Phase two  – Emerging recovery phase – targeting those most likely to travel

To have the fastest recovery phase possible it is always important to prioritise the people who are most likely to respond and travel first. Do put social and google search monitoring in place to understand when people start thinking about travel planning and booking again so you’re ahead of the curve. Don’t assume those audiences are the same as in the past. Understand who they might be and their barriers and motivations with digital research such as four’s Mapper360 audience insights which build high-value personas from live digital responses. As ever, test and learn digitally.

In order of priority, audiences to address after a crisis typically follow this pattern:

Domestic audiences – local people as well as expatriates from your primary source markets who may be sharing images of a destination, hotel or attraction back to their friends and family

Neighbouring audiences – people who know and are familiar with your destination are more likely to return first and fastest.

Repeat visitors – in uncertain times people often feel safer in known locations. A big push on encouraging repeat visitors to return to places they’ve been to before can be an important first step in driving recovery bookings

Resilient visitors  – track the guests who are most likely to return faster. Do you have a special interest niche which has loyal and dedicated travellers?
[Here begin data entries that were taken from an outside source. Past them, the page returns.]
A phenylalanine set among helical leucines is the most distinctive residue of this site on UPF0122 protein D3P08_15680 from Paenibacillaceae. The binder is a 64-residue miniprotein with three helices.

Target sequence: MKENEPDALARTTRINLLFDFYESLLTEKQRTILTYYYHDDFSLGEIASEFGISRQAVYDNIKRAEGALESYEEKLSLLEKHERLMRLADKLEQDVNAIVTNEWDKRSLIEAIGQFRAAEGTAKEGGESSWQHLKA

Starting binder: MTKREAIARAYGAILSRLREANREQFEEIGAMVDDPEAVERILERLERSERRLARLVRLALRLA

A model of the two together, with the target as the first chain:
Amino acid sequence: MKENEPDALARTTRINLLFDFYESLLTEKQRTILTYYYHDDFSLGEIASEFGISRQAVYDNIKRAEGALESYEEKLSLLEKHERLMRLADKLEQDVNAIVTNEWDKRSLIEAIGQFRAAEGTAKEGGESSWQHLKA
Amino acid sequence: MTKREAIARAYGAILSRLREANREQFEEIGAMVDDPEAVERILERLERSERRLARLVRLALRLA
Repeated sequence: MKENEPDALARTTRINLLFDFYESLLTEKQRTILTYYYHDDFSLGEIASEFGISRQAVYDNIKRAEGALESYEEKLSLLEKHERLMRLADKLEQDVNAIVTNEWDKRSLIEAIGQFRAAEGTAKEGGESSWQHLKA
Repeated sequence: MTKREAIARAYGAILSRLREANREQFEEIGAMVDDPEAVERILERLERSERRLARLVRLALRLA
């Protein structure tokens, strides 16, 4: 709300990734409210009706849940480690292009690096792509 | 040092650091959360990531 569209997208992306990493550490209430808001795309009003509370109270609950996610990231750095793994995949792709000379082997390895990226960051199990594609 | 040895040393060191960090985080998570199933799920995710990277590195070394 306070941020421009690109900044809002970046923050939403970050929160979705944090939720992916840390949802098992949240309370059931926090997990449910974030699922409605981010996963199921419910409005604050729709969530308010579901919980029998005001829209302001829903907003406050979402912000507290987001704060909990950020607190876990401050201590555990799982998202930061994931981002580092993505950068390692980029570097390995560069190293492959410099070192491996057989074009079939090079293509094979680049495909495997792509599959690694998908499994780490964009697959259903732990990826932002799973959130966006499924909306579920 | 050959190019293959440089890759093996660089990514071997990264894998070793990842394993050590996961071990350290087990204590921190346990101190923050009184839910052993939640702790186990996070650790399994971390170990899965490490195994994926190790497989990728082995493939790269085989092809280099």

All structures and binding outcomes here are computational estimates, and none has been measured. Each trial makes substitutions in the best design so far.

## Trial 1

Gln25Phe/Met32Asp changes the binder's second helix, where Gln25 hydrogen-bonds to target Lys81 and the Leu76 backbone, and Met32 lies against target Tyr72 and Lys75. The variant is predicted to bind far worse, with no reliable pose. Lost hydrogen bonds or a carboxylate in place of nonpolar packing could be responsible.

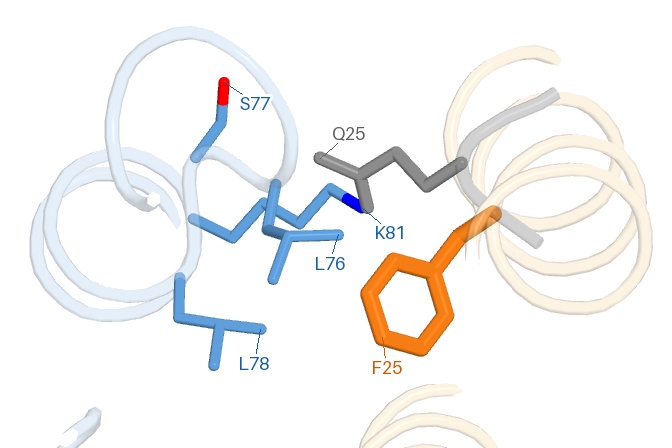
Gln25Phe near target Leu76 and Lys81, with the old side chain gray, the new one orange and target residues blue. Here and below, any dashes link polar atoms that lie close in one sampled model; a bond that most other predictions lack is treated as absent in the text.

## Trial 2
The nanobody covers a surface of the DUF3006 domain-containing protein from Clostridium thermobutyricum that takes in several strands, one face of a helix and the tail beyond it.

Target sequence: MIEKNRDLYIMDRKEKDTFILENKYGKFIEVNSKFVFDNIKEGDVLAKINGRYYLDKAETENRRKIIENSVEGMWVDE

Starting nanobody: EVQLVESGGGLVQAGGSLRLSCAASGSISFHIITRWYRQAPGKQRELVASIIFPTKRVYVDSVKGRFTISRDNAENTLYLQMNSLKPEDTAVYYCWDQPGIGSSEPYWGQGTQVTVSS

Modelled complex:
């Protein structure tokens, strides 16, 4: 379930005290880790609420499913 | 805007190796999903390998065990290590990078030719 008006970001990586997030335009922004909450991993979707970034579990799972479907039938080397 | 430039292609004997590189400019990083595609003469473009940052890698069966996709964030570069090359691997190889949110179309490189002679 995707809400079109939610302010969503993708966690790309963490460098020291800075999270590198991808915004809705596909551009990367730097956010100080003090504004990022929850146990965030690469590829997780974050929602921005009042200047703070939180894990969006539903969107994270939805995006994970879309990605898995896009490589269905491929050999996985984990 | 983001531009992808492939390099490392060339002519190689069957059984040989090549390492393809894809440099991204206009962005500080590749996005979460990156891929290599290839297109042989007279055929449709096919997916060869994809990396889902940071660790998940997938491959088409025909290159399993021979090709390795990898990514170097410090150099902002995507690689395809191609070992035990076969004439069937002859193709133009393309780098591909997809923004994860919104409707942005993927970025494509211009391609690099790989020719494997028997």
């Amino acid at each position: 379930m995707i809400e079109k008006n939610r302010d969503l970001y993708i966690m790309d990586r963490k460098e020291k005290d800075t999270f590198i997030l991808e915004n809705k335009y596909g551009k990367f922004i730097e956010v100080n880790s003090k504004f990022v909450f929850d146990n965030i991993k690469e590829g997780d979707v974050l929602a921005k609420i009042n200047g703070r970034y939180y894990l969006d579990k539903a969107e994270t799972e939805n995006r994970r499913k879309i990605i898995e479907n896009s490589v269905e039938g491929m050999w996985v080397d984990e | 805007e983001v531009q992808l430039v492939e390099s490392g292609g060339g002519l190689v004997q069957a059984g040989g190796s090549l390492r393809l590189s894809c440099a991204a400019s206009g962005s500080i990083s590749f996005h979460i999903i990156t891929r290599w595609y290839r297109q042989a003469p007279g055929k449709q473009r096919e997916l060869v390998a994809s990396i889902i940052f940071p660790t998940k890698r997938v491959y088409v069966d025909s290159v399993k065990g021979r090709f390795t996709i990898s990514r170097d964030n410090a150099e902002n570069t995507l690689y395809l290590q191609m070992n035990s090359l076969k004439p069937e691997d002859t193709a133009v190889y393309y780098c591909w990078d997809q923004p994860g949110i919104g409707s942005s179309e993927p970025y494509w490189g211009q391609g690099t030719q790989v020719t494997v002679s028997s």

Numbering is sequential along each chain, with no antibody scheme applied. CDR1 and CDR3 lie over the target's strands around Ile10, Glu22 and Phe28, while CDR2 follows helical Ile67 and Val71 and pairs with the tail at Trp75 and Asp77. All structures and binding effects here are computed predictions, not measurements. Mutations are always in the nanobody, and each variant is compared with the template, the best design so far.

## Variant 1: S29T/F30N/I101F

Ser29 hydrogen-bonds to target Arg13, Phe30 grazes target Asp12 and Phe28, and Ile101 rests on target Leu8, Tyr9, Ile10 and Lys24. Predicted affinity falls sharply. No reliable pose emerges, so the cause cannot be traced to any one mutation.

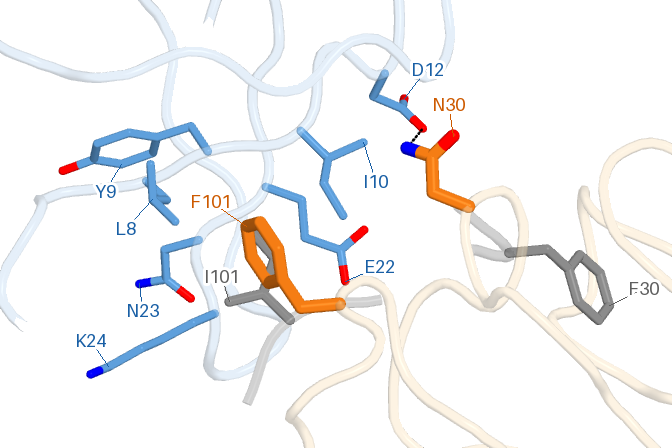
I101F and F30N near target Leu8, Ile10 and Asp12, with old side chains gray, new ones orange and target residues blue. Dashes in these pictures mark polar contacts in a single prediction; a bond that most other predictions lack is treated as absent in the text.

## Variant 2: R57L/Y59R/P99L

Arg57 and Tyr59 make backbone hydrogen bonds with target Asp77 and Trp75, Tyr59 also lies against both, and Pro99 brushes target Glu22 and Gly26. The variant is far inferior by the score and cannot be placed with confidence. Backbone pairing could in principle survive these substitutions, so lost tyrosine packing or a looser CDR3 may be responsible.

This could be bird watching or adventure seekers, or fans of a major event held in a particular country. It might also be demographic – a younger or older target audience rather than family audiences.

Phase three – full recovery, a hard fight for audiences

Once the crisis is clearly over there will be a full recovery period where all travellers are being targeted by brands and countries eager to open their doors.

This period will be the most competitive the travel industry has ever known as countries and brands look to build back their economies and cashflows. But it will also undoubtedly be a different industry. While some businesses will fail, the full recovery period will see the emergence of new nimble players looking for take advantage of the changes.

Do spend time now preparing in detail for phase three even when you don’t know the timing of your recovery plans. What events might you create, what marketing will you implement. Have creative campaigns at the ready which can be trialled digitally and switched on quickly. Also use this time to review how to build a sustainable recovery strategy which builds back audiences but mitigates negative impacts. Tourist boards which spend time planning destination management recovery strategies rather than destination marketing strategies in isolation will deliver genuine long-term results to their nations.

Countries and travel organisations that work fast and smart in all three recovery phases –  pre-recovery, emerging recovery and the full recovery phase will lead the field.